Task to complete: Leaving out all images, return the entries below exactly.

>>>

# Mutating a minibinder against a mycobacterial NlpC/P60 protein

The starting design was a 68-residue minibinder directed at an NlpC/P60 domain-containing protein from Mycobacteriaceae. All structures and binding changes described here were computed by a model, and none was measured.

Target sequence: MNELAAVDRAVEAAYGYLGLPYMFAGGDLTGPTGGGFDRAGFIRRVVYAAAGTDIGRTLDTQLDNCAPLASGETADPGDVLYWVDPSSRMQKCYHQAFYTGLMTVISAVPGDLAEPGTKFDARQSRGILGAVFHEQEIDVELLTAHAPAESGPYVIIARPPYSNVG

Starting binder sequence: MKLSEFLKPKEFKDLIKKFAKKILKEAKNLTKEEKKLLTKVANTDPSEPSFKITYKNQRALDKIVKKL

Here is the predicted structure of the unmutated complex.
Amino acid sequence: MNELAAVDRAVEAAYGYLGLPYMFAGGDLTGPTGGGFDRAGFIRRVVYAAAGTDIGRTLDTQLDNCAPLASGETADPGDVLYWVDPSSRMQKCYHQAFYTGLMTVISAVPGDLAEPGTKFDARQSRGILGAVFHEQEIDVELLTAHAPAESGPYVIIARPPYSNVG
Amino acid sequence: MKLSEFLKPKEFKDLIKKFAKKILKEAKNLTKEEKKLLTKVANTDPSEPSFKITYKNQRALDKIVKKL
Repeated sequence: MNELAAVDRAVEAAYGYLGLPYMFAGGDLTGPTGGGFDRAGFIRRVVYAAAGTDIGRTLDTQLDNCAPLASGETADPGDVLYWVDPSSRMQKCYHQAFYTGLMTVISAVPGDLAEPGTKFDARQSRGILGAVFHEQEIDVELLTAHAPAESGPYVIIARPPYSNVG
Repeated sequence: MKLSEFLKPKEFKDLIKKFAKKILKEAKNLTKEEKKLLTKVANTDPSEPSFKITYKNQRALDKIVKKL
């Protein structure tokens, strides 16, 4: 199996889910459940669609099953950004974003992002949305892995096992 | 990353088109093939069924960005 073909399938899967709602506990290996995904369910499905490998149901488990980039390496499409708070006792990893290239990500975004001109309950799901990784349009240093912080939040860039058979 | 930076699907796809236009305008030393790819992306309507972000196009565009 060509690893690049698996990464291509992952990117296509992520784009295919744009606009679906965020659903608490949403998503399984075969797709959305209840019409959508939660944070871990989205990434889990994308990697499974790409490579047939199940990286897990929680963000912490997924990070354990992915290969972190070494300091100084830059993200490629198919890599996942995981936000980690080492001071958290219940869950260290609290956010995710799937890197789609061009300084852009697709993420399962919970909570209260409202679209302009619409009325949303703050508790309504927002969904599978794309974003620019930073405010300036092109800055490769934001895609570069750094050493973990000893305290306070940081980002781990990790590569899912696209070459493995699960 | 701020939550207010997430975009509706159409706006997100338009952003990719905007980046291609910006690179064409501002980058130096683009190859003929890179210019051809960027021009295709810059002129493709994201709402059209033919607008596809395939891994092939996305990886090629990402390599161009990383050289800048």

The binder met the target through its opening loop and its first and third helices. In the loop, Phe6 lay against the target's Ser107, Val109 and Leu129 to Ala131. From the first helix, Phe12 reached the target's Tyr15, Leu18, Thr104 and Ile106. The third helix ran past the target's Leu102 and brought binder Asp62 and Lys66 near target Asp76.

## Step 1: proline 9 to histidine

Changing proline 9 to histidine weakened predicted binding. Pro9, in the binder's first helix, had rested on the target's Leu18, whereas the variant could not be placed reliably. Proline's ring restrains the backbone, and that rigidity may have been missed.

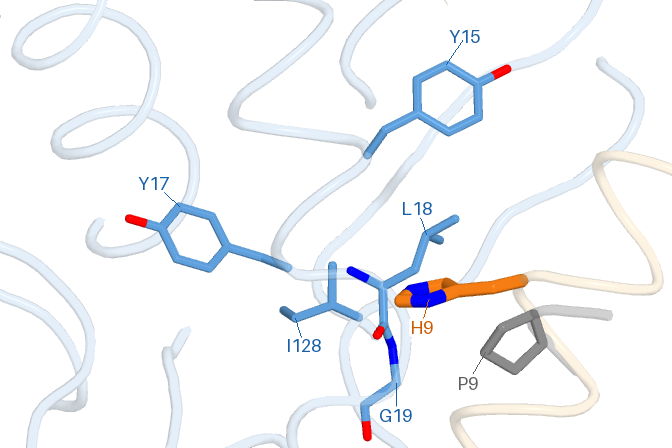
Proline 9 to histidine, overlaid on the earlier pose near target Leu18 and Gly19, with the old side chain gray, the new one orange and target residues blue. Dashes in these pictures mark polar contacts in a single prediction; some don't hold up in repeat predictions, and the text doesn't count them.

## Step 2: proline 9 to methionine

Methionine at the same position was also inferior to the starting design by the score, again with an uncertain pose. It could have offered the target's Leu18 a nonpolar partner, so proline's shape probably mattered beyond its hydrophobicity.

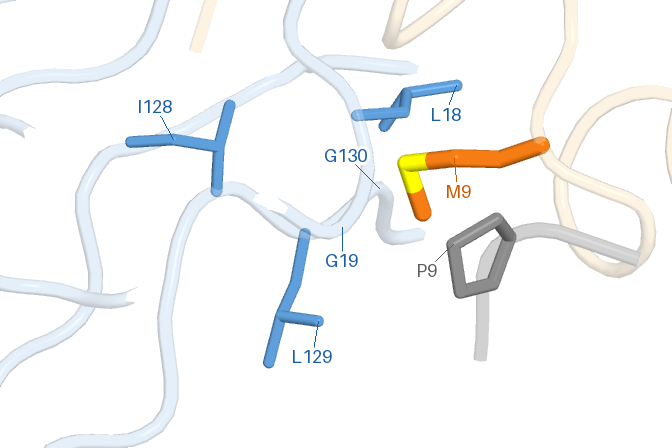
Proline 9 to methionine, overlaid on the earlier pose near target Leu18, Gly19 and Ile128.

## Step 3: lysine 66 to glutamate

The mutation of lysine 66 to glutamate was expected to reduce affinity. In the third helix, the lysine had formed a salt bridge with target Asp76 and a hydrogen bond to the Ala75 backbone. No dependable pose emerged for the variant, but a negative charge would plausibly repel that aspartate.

<<<

Written answer:
# Mutating a minibinder against a mycobacterial NlpC/P60 protein

The starting design was a 68-residue minibinder directed at an NlpC/P60 domain-containing protein from Mycobacteriaceae. All structures and binding changes described here were computed by a model, and none was measured.

Target sequence: MNELAAVDRAVEAAYGYLGLPYMFAGGDLTGPTGGGFDRAGFIRRVVYAAAGTDIGRTLDTQLDNCAPLASGETADPGDVLYWVDPSSRMQKCYHQAFYTGLMTVISAVPGDLAEPGTKFDARQSRGILGAVFHEQEIDVELLTAHAPAESGPYVIIARPPYSNVG

Starting binder sequence: MKLSEFLKPKEFKDLIKKFAKKILKEAKNLTKEEKKLLTKVANTDPSEPSFKITYKNQRALDKIVKKL

Here is the predicted structure of the unmutated complex.
Amino acid sequence: MNELAAVDRAVEAAYGYLGLPYMFAGGDLTGPTGGGFDRAGFIRRVVYAAAGTDIGRTLDTQLDNCAPLASGETADPGDVLYWVDPSSRMQKCYHQAFYTGLMTVISAVPGDLAEPGTKFDARQSRGILGAVFHEQEIDVELLTAHAPAESGPYVIIARPPYSNVG
Amino acid sequence: MKLSEFLKPKEFKDLIKKFAKKILKEAKNLTKEEKKLLTKVANTDPSEPSFKITYKNQRALDKIVKKL
Repeated sequence: MNELAAVDRAVEAAYGYLGLPYMFAGGDLTGPTGGGFDRAGFIRRVVYAAAGTDIGRTLDTQLDNCAPLASGETADPGDVLYWVDPSSRMQKCYHQAFYTGLMTVISAVPGDLAEPGTKFDARQSRGILGAVFHEQEIDVELLTAHAPAESGPYVIIARPPYSNVG
Repeated sequence: MKLSEFLKPKEFKDLIKKFAKKILKEAKNLTKEEKKLLTKVANTDPSEPSFKITYKNQRALDKIVKKL
């Protein structure tokens, strides 16, 4: 199996889910459940669609099953950004974003992002949305892995096992 | 990353088109093939069924960005 073909399938899967709602506990290996995904369910499905490998149901488990980039390496499409708070006792990893290239990500975004001109309950799901990784349009240093912080939040860039058979 | 930076699907796809236009305008030393790819992306309507972000196009565009 060509690893690049698996990464291509992952990117296509992520784009295919744009606009679906965020659903608490949403998503399984075969797709959305209840019409959508939660944070871990989205990434889990994308990697499974790409490579047939199940990286897990929680963000912490997924990070354990992915290969972190070494300091100084830059993200490629198919890599996942995981936000980690080492001071958290219940869950260290609290956010995710799937890197789609061009300084852009697709993420399962919970909570209260409202679209302009619409009325949303703050508790309504927002969904599978794309974003620019930073405010300036092109800055490769934001895609570069750094050493973990000893305290306070940081980002781990990790590569899912696209070459493995699960 | 701020939550207010997430975009509706159409706006997100338009952003990719905007980046291609910006690179064409501002980058130096683009190859003929890179210019051809960027021009295709810059002129493709994201709402059209033919607008596809395939891994092939996305990886090629990402390599161009990383050289800048």

The binder met the target through its opening loop and its first and third helices. In the loop, Phe6 lay against the target's Ser107, Val109 and Leu129 to Ala131. From the first helix, Phe12 reached the target's Tyr15, Leu18, Thr104 and Ile106. The third helix ran past the target's Leu102 and brought binder Asp62 and Lys66 near target Asp76.

## Step 1: proline 9 to histidine

Changing proline 9 to histidine weakened predicted binding. Pro9, in the binder's first helix, had rested on the target's Leu18, whereas the variant could not be placed reliably. Proline's ring restrains the backbone, and that rigidity may have been missed.

Proline 9 to histidine, overlaid on the earlier pose near target Leu18 and Gly19, with the old side chain gray, the new one orange and target residues blue. Dashes in these pictures mark polar contacts in a single prediction; some don't hold up in repeat predictions, and the text doesn't count them.

## Step 2: proline 9 to methionine

Methionine at the same position was also inferior to the starting design by the score, again with an uncertain pose. It could have offered the target's Leu18 a nonpolar partner, so proline's shape probably mattered beyond its hydrophobicity.

Proline 9 to methionine, overlaid on the earlier pose near target Leu18, Gly19 and Ile128.

## Step 3: lysine 66 to glutamate

The mutation of lysine 66 to glutamate was expected to reduce affinity. In the third helix, the lysine had formed a salt bridge with target Asp76 and a hydrogen bond to the Ala75 backbone. No dependable pose emerged for the variant, but a negative charge would plausibly repel that aspartate.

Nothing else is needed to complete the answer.